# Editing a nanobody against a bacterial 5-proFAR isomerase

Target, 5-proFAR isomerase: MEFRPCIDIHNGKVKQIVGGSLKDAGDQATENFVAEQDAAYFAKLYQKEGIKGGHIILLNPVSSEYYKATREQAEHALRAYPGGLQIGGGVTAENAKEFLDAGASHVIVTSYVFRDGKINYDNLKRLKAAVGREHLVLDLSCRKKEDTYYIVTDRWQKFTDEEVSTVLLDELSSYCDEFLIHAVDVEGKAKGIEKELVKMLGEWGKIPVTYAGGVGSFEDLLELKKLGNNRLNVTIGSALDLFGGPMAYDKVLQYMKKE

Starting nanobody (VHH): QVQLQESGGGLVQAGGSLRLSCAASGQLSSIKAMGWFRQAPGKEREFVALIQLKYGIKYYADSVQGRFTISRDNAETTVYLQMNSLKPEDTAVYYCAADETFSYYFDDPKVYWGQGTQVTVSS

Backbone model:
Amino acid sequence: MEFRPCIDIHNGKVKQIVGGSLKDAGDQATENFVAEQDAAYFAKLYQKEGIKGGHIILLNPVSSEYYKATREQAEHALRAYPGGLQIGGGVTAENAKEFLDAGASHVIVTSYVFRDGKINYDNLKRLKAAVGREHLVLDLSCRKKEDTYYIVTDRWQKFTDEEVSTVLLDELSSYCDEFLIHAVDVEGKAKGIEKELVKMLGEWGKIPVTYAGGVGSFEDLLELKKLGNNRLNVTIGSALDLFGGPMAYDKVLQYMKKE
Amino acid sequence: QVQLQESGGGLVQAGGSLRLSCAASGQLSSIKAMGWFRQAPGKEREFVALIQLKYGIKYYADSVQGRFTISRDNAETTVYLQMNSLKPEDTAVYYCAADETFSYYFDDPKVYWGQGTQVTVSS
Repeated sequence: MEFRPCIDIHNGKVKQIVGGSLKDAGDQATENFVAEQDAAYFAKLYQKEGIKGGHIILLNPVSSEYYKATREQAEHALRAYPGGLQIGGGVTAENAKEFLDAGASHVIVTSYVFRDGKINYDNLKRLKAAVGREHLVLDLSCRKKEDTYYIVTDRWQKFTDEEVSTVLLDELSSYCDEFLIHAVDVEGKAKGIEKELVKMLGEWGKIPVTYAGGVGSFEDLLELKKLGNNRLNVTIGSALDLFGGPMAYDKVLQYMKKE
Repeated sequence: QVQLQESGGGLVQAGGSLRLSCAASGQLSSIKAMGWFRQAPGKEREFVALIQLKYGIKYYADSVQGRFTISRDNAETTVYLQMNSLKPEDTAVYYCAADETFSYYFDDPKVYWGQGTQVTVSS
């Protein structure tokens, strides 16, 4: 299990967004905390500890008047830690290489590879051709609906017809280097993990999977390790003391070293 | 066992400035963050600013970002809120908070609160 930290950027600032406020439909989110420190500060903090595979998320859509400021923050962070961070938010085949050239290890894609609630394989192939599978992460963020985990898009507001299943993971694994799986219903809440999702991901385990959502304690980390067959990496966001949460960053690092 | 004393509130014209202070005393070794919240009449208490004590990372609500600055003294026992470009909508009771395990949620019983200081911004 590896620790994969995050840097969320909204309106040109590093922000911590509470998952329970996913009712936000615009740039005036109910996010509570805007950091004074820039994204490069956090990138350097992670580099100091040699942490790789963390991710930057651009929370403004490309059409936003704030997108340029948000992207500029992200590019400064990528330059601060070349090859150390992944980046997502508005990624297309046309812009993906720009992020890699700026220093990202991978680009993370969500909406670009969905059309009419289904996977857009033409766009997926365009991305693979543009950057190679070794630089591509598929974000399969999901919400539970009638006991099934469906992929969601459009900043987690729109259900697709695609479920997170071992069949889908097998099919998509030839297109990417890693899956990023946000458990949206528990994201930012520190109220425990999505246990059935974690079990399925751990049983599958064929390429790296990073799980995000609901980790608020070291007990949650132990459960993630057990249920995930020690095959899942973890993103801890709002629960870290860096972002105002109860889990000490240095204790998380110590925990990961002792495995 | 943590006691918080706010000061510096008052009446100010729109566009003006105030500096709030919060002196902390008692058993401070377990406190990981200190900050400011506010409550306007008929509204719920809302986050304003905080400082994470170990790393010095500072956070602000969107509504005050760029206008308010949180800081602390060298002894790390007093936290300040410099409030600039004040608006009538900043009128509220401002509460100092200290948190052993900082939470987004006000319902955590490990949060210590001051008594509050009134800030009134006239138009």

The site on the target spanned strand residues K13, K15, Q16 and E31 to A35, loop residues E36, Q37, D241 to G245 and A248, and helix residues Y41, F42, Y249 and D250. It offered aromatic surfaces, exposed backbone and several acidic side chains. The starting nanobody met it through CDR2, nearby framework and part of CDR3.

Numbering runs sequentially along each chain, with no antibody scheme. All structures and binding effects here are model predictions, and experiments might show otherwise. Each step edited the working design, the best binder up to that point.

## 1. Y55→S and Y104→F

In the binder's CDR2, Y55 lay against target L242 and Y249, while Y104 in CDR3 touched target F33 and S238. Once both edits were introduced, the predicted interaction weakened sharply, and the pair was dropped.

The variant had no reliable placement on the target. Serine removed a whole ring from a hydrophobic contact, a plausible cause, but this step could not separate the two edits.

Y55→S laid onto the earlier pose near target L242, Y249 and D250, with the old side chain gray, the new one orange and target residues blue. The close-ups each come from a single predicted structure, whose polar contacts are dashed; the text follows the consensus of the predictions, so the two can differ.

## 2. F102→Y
##############################
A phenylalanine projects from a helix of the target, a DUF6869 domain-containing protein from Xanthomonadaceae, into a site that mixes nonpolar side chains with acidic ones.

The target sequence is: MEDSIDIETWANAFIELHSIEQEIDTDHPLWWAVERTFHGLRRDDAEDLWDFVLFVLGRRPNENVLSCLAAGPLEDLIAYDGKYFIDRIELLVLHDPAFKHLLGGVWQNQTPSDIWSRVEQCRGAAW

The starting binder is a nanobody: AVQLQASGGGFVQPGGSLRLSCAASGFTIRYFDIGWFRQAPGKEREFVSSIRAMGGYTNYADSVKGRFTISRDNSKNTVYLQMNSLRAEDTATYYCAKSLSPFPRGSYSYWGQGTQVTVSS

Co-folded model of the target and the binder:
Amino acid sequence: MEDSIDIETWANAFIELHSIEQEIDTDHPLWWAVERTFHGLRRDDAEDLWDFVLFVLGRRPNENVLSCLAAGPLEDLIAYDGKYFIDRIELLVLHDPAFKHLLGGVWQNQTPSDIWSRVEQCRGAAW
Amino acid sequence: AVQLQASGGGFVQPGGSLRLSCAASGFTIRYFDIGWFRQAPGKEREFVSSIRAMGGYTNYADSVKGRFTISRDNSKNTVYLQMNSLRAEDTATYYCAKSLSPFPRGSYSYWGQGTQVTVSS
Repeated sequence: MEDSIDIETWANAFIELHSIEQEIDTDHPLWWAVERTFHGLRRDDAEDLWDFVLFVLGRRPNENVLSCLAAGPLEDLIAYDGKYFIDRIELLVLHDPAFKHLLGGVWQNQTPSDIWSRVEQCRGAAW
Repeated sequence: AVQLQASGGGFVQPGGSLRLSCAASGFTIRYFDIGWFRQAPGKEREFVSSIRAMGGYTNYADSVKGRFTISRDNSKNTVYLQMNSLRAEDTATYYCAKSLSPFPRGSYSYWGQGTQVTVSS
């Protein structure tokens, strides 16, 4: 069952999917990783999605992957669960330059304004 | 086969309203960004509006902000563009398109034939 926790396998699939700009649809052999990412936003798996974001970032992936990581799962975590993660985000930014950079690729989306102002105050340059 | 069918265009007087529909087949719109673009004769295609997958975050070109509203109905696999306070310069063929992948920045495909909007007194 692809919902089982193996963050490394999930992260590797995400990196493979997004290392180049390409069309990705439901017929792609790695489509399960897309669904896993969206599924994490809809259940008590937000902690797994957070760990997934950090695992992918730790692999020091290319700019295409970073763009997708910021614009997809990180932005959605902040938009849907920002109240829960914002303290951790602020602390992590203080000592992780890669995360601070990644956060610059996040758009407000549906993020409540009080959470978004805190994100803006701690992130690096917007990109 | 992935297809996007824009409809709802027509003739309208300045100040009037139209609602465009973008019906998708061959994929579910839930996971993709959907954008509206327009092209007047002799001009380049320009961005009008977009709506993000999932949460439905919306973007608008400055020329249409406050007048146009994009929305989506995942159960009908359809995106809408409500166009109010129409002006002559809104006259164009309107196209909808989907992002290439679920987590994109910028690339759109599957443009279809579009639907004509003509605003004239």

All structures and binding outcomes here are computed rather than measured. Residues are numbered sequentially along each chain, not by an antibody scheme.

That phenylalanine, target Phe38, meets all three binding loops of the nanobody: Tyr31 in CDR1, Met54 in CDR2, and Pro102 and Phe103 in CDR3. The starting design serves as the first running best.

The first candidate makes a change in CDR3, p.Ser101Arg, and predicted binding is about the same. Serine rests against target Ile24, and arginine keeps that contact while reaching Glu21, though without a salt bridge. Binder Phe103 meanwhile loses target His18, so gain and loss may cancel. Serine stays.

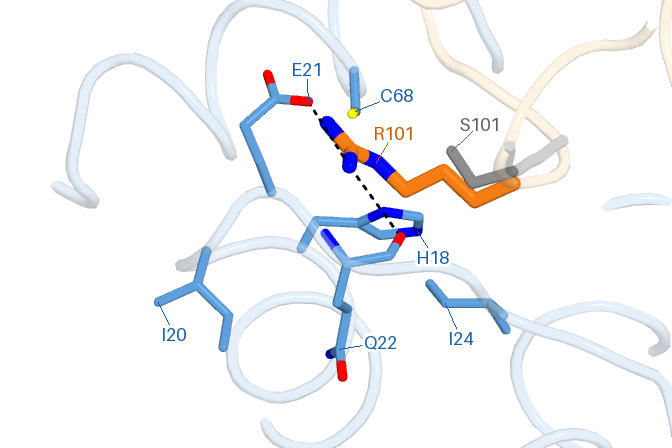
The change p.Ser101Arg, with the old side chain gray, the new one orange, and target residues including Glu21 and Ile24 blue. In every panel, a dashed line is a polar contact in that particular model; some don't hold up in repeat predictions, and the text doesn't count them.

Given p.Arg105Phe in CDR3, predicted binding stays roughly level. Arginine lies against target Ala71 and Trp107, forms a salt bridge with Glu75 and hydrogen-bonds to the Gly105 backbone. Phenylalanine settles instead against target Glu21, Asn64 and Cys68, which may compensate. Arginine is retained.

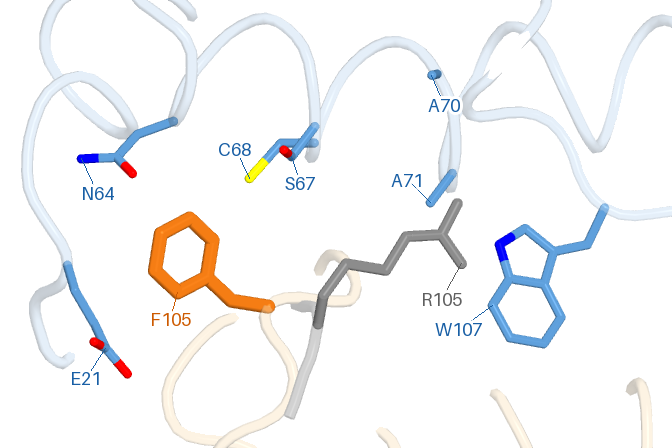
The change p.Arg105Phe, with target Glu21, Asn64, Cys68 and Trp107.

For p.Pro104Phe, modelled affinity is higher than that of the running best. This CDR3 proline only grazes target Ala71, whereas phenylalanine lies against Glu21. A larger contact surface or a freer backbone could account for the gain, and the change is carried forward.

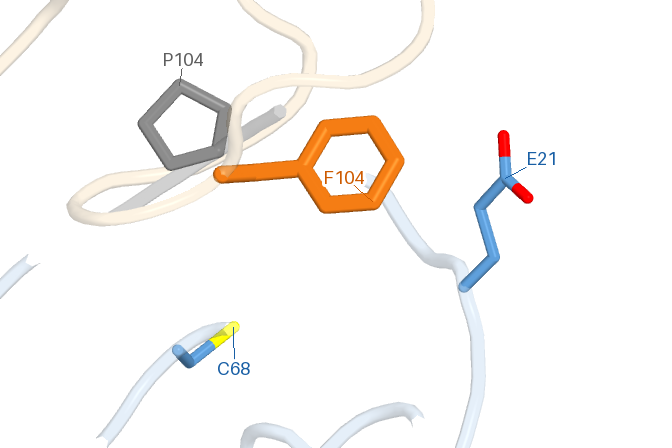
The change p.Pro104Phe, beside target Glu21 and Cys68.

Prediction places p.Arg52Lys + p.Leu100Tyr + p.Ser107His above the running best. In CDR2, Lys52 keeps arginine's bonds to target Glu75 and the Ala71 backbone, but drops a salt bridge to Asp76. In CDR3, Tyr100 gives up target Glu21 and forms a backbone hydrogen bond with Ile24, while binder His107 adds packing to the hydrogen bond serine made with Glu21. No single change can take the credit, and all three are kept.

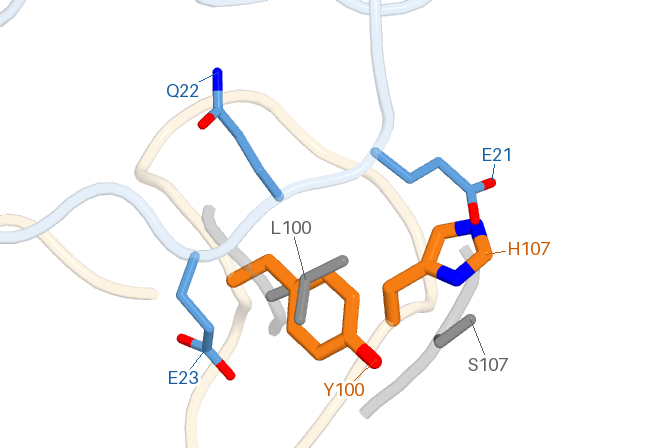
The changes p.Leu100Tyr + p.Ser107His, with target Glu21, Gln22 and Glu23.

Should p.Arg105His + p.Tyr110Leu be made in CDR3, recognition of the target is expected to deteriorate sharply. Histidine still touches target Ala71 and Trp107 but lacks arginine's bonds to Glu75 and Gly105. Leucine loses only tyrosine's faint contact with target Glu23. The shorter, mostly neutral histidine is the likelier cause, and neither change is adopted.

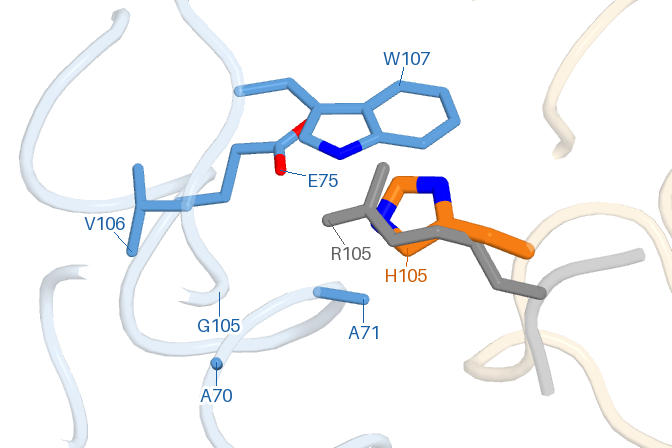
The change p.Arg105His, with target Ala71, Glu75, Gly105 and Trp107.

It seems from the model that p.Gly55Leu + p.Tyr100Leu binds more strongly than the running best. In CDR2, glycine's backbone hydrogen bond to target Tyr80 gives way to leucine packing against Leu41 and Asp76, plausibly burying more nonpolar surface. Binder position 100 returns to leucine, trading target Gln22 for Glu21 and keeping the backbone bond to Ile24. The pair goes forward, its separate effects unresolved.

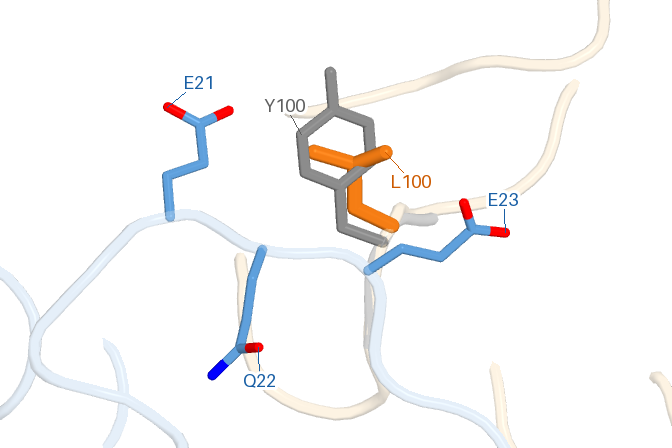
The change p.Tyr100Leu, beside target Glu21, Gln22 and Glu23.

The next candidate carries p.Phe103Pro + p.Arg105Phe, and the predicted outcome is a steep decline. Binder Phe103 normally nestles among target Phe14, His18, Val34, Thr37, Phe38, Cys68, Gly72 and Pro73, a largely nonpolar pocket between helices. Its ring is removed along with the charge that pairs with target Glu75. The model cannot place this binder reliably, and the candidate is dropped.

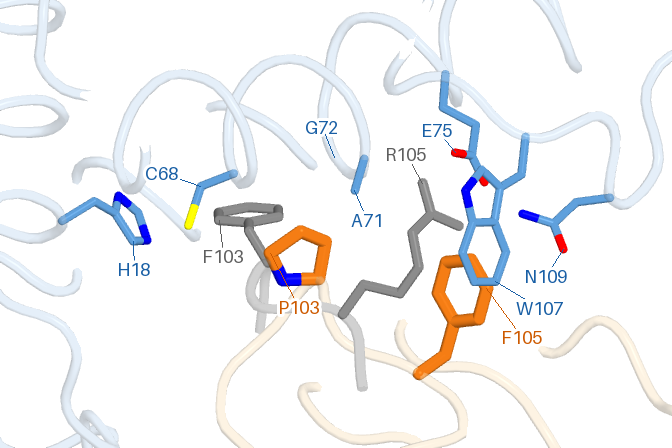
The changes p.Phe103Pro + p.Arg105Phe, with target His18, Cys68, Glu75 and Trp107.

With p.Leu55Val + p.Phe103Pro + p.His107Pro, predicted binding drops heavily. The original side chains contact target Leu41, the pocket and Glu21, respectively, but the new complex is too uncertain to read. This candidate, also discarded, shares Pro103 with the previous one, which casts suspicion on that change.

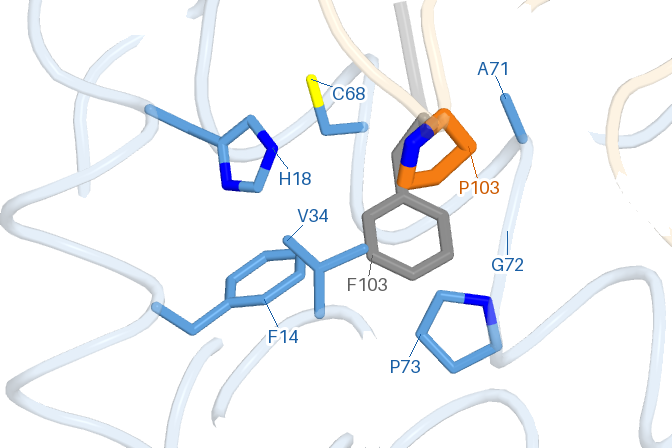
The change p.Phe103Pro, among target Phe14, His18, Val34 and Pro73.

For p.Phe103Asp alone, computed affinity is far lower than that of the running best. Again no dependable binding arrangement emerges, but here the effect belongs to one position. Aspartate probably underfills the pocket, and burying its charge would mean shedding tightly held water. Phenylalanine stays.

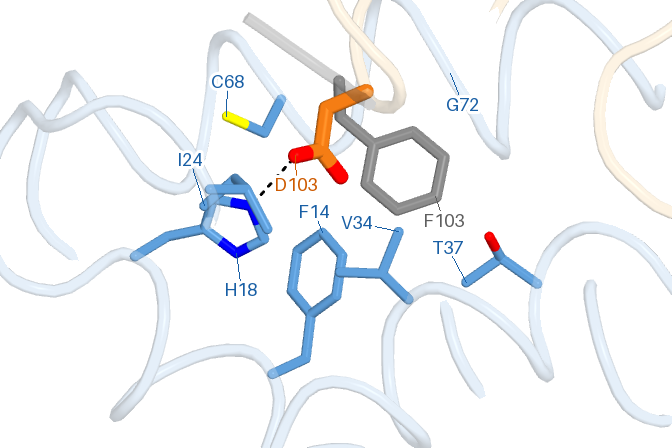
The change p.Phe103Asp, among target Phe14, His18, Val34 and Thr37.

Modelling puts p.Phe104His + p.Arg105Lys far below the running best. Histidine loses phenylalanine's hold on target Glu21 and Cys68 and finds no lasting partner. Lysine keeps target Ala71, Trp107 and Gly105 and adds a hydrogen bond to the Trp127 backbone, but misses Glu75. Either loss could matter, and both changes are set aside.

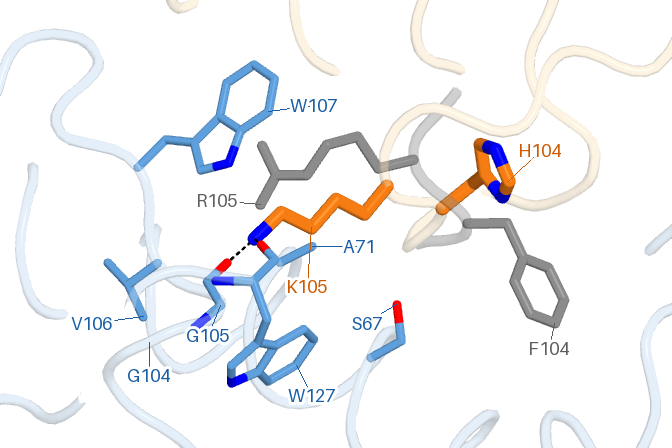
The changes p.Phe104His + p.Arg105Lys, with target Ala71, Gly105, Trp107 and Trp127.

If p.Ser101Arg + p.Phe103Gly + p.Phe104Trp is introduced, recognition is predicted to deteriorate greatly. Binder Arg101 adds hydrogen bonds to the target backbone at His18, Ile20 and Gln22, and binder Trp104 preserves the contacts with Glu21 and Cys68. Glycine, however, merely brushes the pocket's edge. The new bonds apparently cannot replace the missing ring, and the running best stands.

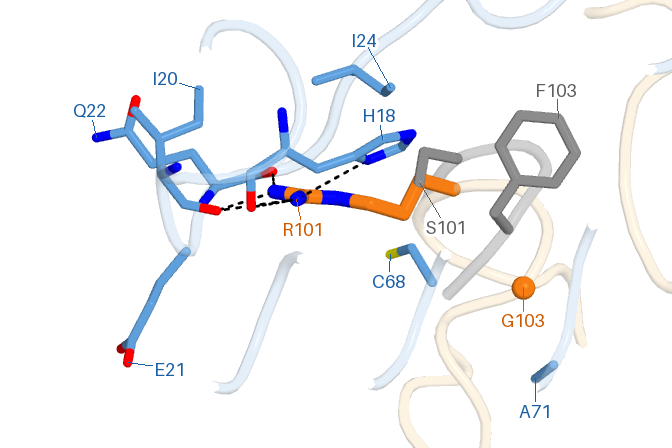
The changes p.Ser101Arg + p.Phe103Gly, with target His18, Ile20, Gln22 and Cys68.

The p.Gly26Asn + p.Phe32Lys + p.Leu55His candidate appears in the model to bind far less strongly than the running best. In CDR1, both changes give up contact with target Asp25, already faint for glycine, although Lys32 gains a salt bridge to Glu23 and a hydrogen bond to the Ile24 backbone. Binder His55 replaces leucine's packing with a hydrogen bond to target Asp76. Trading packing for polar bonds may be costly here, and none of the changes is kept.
##############################
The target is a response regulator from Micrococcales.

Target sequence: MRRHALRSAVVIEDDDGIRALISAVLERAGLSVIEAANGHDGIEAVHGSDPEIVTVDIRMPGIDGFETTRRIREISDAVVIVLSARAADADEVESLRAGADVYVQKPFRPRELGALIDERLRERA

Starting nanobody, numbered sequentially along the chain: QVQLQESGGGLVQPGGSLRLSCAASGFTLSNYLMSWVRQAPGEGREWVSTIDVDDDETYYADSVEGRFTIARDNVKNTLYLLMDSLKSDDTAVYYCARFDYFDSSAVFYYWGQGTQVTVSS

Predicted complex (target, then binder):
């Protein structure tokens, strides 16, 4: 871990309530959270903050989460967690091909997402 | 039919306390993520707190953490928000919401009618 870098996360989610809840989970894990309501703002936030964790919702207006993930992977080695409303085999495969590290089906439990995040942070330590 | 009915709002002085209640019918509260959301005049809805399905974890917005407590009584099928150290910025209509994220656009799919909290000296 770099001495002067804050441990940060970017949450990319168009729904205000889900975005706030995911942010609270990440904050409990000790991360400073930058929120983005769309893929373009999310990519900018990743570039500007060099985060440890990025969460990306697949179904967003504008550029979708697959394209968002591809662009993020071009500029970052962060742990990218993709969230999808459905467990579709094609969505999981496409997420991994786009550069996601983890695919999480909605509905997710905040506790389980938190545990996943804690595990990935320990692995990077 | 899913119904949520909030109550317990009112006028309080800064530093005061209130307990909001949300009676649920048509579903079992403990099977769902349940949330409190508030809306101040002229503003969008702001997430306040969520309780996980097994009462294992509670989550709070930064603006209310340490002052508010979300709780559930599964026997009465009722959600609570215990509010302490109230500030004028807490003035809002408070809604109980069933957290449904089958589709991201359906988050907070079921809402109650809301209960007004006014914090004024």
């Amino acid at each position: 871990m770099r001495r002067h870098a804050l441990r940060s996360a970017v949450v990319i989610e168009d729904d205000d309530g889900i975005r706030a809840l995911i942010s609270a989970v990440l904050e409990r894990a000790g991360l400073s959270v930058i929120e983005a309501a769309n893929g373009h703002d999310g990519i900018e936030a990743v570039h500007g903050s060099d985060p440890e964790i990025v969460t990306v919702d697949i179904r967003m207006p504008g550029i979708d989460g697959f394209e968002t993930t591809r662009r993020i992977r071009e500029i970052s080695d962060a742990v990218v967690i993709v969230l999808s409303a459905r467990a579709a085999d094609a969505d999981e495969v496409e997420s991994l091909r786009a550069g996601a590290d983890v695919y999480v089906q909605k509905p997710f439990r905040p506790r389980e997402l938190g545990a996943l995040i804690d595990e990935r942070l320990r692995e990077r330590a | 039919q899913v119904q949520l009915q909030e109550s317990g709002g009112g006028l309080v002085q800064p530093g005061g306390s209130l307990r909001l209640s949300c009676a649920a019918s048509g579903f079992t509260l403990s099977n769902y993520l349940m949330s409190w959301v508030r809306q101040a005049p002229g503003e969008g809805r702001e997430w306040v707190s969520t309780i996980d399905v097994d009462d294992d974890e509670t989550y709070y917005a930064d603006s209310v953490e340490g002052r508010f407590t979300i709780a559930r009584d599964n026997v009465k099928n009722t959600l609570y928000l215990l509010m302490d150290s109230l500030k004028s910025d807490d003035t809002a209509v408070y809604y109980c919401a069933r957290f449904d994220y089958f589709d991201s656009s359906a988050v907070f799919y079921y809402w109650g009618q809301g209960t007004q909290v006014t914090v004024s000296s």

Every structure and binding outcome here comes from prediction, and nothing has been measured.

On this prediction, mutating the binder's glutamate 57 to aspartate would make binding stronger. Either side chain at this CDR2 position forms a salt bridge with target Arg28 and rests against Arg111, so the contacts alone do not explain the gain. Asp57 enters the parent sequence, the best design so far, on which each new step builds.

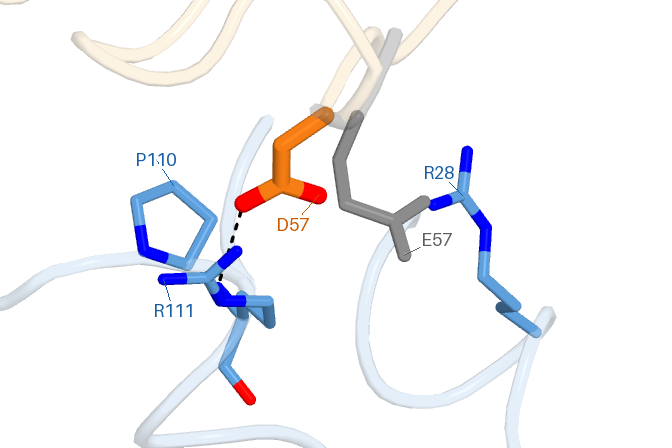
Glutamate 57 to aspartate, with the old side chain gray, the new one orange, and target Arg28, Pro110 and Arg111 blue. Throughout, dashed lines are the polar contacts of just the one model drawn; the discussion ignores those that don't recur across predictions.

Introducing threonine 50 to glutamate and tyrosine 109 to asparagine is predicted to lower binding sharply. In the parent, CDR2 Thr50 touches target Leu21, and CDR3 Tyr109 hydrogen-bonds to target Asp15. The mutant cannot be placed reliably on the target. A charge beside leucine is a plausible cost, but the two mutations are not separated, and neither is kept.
##############################
- EXERCISE: All lines above from the line with "Glutamate 57 to aspartate, with" through the line with "Introducing threonine 50", both included, are to be set down exactly, with nothing else.

- REPLY TO THE EXERCISE:
Glutamate 57 to aspartate, with the old side chain gray, the new one orange, and target Arg28, Pro110 and Arg111 blue. Throughout, dashed lines are the polar contacts of just the one model drawn; the discussion ignores those that don't recur across predictions.

Introducing threonine 50 to glutamate and tyrosine 109 to asparagine is predicted to lower binding sharply. In the parent, CDR2 Thr50 touches target Leu21, and CDR3 Tyr109 hydrogen-bonds to target Asp15. The mutant cannot be placed reliably on the target. A charge beside leucine is a plausible cost, but the two mutations are not separated, and neither is kept.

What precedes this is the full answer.